Work request:
Repeat the listing verbatim. Drop any pictures.

Records provided:
= = = = =

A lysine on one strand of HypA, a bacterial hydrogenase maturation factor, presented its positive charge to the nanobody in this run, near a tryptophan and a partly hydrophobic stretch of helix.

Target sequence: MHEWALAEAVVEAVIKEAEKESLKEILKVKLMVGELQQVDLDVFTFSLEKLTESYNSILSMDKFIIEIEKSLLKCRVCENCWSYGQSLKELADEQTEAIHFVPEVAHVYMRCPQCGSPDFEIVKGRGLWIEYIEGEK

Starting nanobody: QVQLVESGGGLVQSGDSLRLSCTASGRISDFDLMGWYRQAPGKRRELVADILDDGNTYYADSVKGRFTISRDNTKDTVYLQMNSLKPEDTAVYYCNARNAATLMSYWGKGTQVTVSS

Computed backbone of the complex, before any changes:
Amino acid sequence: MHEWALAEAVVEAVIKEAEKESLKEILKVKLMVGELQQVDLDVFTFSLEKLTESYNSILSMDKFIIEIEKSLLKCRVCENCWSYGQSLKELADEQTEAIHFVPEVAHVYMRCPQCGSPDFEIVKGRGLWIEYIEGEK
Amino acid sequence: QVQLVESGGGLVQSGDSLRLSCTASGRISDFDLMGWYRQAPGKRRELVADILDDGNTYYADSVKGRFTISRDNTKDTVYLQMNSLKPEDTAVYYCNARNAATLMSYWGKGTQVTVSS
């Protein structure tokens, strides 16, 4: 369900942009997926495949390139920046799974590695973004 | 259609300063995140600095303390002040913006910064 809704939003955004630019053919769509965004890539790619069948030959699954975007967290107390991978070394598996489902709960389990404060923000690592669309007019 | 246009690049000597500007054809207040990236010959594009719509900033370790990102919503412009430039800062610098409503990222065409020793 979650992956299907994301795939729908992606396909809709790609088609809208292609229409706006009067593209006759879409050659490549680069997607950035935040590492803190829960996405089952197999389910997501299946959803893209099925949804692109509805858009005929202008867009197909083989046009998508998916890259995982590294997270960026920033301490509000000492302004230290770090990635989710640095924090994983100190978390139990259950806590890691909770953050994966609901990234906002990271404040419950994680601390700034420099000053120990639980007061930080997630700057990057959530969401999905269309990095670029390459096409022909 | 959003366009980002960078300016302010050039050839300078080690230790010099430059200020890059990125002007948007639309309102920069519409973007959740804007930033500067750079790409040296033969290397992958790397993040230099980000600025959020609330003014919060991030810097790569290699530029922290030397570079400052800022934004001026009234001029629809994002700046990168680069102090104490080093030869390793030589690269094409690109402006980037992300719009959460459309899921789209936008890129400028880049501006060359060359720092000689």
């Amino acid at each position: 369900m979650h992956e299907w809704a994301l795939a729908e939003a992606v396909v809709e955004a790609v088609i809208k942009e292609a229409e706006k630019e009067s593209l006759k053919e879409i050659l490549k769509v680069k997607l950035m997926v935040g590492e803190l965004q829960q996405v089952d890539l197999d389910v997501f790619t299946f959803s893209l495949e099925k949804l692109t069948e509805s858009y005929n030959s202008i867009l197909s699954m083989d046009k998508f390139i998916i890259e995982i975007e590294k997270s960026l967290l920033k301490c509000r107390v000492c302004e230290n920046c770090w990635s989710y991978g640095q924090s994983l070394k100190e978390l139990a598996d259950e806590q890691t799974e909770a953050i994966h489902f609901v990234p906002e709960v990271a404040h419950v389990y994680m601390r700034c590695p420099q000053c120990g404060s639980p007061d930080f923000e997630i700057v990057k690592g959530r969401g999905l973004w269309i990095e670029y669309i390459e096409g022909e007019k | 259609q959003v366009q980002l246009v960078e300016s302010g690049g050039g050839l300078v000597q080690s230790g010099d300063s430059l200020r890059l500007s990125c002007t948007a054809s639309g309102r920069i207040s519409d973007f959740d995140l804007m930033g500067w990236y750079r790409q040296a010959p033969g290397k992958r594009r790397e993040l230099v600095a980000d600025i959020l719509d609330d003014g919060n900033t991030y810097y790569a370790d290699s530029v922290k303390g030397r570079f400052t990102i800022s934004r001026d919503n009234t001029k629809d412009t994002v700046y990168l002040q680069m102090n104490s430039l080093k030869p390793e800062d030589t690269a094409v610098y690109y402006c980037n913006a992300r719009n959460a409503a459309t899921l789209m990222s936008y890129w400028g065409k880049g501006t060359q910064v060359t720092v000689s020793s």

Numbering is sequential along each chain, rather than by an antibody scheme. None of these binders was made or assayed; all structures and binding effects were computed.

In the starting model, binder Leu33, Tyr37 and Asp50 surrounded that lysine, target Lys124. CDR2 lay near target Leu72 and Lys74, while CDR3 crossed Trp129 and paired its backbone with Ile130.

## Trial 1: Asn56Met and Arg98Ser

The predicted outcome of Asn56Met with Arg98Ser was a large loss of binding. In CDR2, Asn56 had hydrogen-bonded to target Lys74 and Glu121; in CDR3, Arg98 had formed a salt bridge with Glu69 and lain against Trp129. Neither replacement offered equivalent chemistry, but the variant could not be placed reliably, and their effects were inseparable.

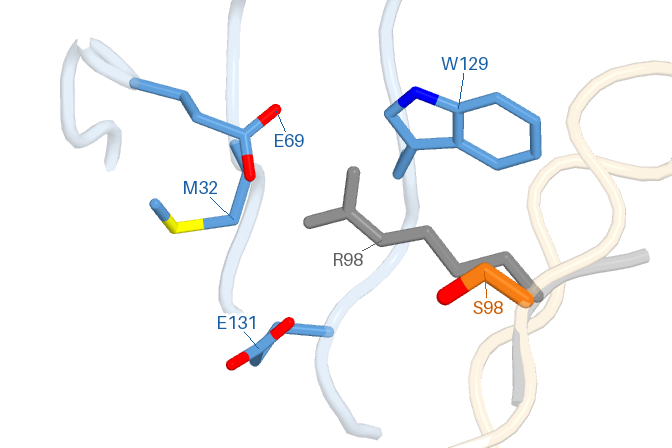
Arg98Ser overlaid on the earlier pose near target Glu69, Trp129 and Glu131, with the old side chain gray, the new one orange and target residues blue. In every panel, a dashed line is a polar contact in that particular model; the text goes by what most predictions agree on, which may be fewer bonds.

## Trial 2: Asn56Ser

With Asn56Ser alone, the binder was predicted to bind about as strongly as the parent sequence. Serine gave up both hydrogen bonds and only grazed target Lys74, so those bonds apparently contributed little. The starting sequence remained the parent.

= = = = =

Answer below:
A lysine on one strand of HypA, a bacterial hydrogenase maturation factor, presented its positive charge to the nanobody in this run, near a tryptophan and a partly hydrophobic stretch of helix.

Target sequence: MHEWALAEAVVEAVIKEAEKESLKEILKVKLMVGELQQVDLDVFTFSLEKLTESYNSILSMDKFIIEIEKSLLKCRVCENCWSYGQSLKELADEQTEAIHFVPEVAHVYMRCPQCGSPDFEIVKGRGLWIEYIEGEK

Starting nanobody: QVQLVESGGGLVQSGDSLRLSCTASGRISDFDLMGWYRQAPGKRRELVADILDDGNTYYADSVKGRFTISRDNTKDTVYLQMNSLKPEDTAVYYCNARNAATLMSYWGKGTQVTVSS

Computed backbone of the complex, before any changes:
Amino acid sequence: MHEWALAEAVVEAVIKEAEKESLKEILKVKLMVGELQQVDLDVFTFSLEKLTESYNSILSMDKFIIEIEKSLLKCRVCENCWSYGQSLKELADEQTEAIHFVPEVAHVYMRCPQCGSPDFEIVKGRGLWIEYIEGEK
Amino acid sequence: QVQLVESGGGLVQSGDSLRLSCTASGRISDFDLMGWYRQAPGKRRELVADILDDGNTYYADSVKGRFTISRDNTKDTVYLQMNSLKPEDTAVYYCNARNAATLMSYWGKGTQVTVSS
């Protein structure tokens, strides 16, 4: 369900942009997926495949390139920046799974590695973004 | 259609300063995140600095303390002040913006910064 809704939003955004630019053919769509965004890539790619069948030959699954975007967290107390991978070394598996489902709960389990404060923000690592669309007019 | 246009690049000597500007054809207040990236010959594009719509900033370790990102919503412009430039800062610098409503990222065409020793 979650992956299907994301795939729908992606396909809709790609088609809208292609229409706006009067593209006759879409050659490549680069997607950035935040590492803190829960996405089952197999389910997501299946959803893209099925949804692109509805858009005929202008867009197909083989046009998508998916890259995982590294997270960026920033301490509000000492302004230290770090990635989710640095924090994983100190978390139990259950806590890691909770953050994966609901990234906002990271404040419950994680601390700034420099000053120990639980007061930080997630700057990057959530969401999905269309990095670029390459096409022909 | 959003366009980002960078300016302010050039050839300078080690230790010099430059200020890059990125002007948007639309309102920069519409973007959740804007930033500067750079790409040296033969290397992958790397993040230099980000600025959020609330003014919060991030810097790569290699530029922290030397570079400052800022934004001026009234001029629809994002700046990168680069102090104490080093030869390793030589690269094409690109402006980037992300719009959460459309899921789209936008890129400028880049501006060359060359720092000689």
């Amino acid at each position: 369900m979650h992956e299907w809704a994301l795939a729908e939003a992606v396909v809709e955004a790609v088609i809208k942009e292609a229409e706006k630019e009067s593209l006759k053919e879409i050659l490549k769509v680069k997607l950035m997926v935040g590492e803190l965004q829960q996405v089952d890539l197999d389910v997501f790619t299946f959803s893209l495949e099925k949804l692109t069948e509805s858009y005929n030959s202008i867009l197909s699954m083989d046009k998508f390139i998916i890259e995982i975007e590294k997270s960026l967290l920033k301490c509000r107390v000492c302004e230290n920046c770090w990635s989710y991978g640095q924090s994983l070394k100190e978390l139990a598996d259950e806590q890691t799974e909770a953050i994966h489902f609901v990234p906002e709960v990271a404040h419950v389990y994680m601390r700034c590695p420099q000053c120990g404060s639980p007061d930080f923000e997630i700057v990057k690592g959530r969401g999905l973004w269309i990095e670029y669309i390459e096409g022909e007019k | 259609q959003v366009q980002l246009v960078e300016s302010g690049g050039g050839l300078v000597q080690s230790g010099d300063s430059l200020r890059l500007s990125c002007t948007a054809s639309g309102r920069i207040s519409d973007f959740d995140l804007m930033g500067w990236y750079r790409q040296a010959p033969g290397k992958r594009r790397e993040l230099v600095a980000d600025i959020l719509d609330d003014g919060n900033t991030y810097y790569a370790d290699s530029v922290k303390g030397r570079f400052t990102i800022s934004r001026d919503n009234t001029k629809d412009t994002v700046y990168l002040q680069m102090n104490s430039l080093k030869p390793e800062d030589t690269a094409v610098y690109y402006c980037n913006a992300r719009n959460a409503a459309t899921l789209m990222s936008y890129w400028g065409k880049g501006t060359q910064v060359t720092v000689s020793s």

Numbering is sequential along each chain, rather than by an antibody scheme. None of these binders was made or assayed; all structures and binding effects were computed.

In the starting model, binder Leu33, Tyr37 and Asp50 surrounded that lysine, target Lys124. CDR2 lay near target Leu72 and Lys74, while CDR3 crossed Trp129 and paired its backbone with Ile130.

## Trial 1: Asn56Met and Arg98Ser

The predicted outcome of Asn56Met with Arg98Ser was a large loss of binding. In CDR2, Asn56 had hydrogen-bonded to target Lys74 and Glu121; in CDR3, Arg98 had formed a salt bridge with Glu69 and lain against Trp129. Neither replacement offered equivalent chemistry, but the variant could not be placed reliably, and their effects were inseparable.

Arg98Ser overlaid on the earlier pose near target Glu69, Trp129 and Glu131, with the old side chain gray, the new one orange and target residues blue. In every panel, a dashed line is a polar contact in that particular model; the text goes by what most predictions agree on, which may be fewer bonds.

## Trial 2: Asn56Ser

With Asn56Ser alone, the binder was predicted to bind about as strongly as the parent sequence. Serine gave up both hydrogen bonds and only grazed target Lys74, so those bonds apparently contributed little. The starting sequence remained the parent.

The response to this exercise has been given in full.